Appel à des réponses immédiates
L'AGPB a présenté diverses initiatives, qui auraient reçu le soutien de Stéphane Le Foll lors d'une rencontre le 10 septembre. Parmi elles, le versement anticipé des aides Pac au 16 octobre « pour tous les producteurs », y compris ceux dont le dossier n'est pas encore contrôlé dans le cadre du litige avec Bruxelles sur les aides versées à la France. La finalisation « sur des bases aménagées » de la mesure agroenvironnementale Zones intermédiaires vise à prendre en compte les territoires les plus fragiles.

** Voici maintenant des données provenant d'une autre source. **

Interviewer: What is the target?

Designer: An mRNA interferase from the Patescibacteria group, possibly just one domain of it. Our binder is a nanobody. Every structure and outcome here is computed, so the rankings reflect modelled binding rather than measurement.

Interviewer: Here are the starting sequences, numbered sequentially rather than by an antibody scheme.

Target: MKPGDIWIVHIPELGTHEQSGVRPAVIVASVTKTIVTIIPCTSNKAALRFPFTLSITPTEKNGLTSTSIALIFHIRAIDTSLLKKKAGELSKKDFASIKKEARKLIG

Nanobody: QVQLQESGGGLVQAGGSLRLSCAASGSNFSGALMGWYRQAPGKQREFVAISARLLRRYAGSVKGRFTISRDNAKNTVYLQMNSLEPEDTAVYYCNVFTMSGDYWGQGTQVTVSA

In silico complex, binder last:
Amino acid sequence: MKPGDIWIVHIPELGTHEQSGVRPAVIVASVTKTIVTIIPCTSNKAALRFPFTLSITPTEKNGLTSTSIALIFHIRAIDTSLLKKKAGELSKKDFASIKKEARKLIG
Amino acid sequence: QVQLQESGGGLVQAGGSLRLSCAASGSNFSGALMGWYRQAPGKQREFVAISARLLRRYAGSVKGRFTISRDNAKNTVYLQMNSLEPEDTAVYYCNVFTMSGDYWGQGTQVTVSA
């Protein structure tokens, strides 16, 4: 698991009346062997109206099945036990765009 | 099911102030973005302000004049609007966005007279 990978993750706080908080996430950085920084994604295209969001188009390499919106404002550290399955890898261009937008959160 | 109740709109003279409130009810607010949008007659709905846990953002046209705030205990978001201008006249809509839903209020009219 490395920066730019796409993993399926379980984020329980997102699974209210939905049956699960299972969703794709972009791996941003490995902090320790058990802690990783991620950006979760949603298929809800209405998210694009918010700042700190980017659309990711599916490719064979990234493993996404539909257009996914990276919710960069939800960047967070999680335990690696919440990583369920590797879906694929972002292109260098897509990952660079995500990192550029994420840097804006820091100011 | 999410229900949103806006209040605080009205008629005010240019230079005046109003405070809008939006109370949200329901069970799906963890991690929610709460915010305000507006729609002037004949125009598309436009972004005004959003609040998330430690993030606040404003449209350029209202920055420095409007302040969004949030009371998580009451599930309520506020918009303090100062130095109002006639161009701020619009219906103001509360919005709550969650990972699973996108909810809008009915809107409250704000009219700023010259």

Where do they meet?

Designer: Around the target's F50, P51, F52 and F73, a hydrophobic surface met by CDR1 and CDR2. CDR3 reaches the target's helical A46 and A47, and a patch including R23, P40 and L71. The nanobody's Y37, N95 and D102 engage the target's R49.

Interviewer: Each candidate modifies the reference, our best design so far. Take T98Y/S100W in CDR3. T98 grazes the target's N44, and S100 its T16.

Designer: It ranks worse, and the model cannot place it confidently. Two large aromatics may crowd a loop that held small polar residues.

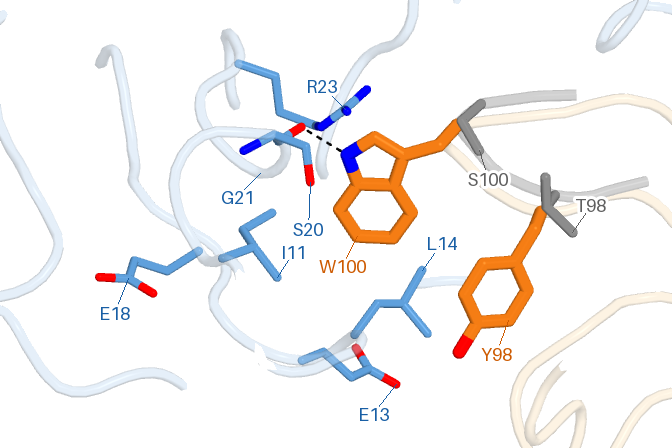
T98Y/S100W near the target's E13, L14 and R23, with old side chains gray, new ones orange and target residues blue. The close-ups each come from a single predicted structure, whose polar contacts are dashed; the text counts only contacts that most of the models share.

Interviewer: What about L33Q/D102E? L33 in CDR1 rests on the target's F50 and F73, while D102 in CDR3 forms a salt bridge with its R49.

L'AGPB demande aussi le renforcement des outils pour atténuer la volatilité et lisser les revenus, comme la Déduction pour aléas (DPA), l'assurance climatique. « Il faut aménager la DPA pour que les agriculteurs soient plus nombreux à s'en servir », a insisté Philippe Pinta, en parlant d'une amélioration via le projet de loi de finances 2015. Côté assurance, son objectif est d'atteindre 70 % de surfaces concernées en grandes cultures contre moins d'un tiers actuellement.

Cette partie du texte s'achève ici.